* Goal of the exercise: Among the records below, which lines contain the string "with"? Report them.

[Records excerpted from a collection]
•••

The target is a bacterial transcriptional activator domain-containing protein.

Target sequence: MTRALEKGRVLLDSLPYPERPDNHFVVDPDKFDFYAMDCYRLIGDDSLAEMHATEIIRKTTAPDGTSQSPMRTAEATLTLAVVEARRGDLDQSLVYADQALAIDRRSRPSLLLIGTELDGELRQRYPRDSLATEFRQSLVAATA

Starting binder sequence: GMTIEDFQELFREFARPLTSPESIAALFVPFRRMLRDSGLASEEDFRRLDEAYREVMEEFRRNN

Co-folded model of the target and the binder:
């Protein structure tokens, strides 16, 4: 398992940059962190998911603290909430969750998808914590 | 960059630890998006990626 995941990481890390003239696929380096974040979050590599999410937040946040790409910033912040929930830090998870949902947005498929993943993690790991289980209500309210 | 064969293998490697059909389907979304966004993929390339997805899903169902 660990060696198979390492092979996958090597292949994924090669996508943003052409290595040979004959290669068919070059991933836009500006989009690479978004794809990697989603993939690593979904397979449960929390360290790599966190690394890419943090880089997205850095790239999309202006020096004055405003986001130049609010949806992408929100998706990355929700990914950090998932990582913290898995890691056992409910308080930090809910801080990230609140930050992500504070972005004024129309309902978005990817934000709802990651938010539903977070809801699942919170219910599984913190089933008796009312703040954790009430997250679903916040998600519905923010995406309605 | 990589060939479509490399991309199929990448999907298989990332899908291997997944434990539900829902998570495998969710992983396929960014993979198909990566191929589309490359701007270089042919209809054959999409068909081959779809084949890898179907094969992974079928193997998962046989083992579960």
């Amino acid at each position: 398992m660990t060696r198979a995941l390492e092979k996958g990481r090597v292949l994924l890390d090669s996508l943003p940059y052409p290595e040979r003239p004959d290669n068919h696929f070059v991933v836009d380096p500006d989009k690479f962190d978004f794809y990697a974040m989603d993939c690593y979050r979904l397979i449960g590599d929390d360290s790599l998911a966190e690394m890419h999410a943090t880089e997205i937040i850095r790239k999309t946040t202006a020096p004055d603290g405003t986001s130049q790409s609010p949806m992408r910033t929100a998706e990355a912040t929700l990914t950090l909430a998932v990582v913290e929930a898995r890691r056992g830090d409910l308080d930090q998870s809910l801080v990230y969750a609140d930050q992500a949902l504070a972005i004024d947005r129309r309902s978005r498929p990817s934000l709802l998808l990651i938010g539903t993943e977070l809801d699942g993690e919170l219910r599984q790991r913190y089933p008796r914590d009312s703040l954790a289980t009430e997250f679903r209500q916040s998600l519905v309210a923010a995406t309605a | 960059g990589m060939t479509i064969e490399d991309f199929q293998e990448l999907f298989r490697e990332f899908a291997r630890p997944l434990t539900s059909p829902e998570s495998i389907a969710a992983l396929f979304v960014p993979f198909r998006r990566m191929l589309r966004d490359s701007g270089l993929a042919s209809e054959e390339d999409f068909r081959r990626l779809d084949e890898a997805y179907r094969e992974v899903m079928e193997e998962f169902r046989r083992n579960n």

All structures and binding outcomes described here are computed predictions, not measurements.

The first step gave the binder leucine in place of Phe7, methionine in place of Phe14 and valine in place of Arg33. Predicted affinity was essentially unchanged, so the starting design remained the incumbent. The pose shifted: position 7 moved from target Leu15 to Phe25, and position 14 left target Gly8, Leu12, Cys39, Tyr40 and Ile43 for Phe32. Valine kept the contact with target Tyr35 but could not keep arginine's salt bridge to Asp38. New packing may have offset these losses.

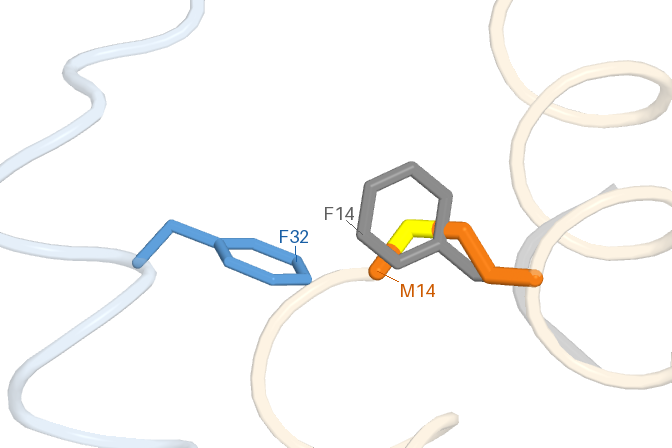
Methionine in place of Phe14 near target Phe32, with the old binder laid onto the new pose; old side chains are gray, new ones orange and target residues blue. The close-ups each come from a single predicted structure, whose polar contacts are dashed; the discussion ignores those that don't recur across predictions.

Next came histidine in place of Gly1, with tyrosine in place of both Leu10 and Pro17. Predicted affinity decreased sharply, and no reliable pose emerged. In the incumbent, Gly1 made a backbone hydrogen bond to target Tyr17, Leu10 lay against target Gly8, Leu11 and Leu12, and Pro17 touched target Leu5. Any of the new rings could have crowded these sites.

•••

* Output of the exercise:
The first step gave the binder leucine in place of Phe7, methionine in place of Phe14 and valine in place of Arg33. Predicted affinity was essentially unchanged, so the starting design remained the incumbent. The pose shifted: position 7 moved from target Leu15 to Phe25, and position 14 left target Gly8, Leu12, Cys39, Tyr40 and Ile43 for Phe32. Valine kept the contact with target Tyr35 but could not keep arginine's salt bridge to Asp38. New packing may have offset these losses.
Methionine in place of Phe14 near target Phe32, with the old binder laid onto the new pose; old side chains are gray, new ones orange and target residues blue. The close-ups each come from a single predicted structure, whose polar contacts are dashed; the discussion ignores those that don't recur across predictions.
Next came histidine in place of Gly1, with tyrosine in place of both Leu10 and Pro17. Predicted affinity decreased sharply, and no reliable pose emerged. In the incumbent, Gly1 made a backbone hydrogen bond to target Tyr17, Leu10 lay against target Gly8, Leu11 and Leu12, and Pro17 touched target Leu5. Any of the new rings could have crowded these sites.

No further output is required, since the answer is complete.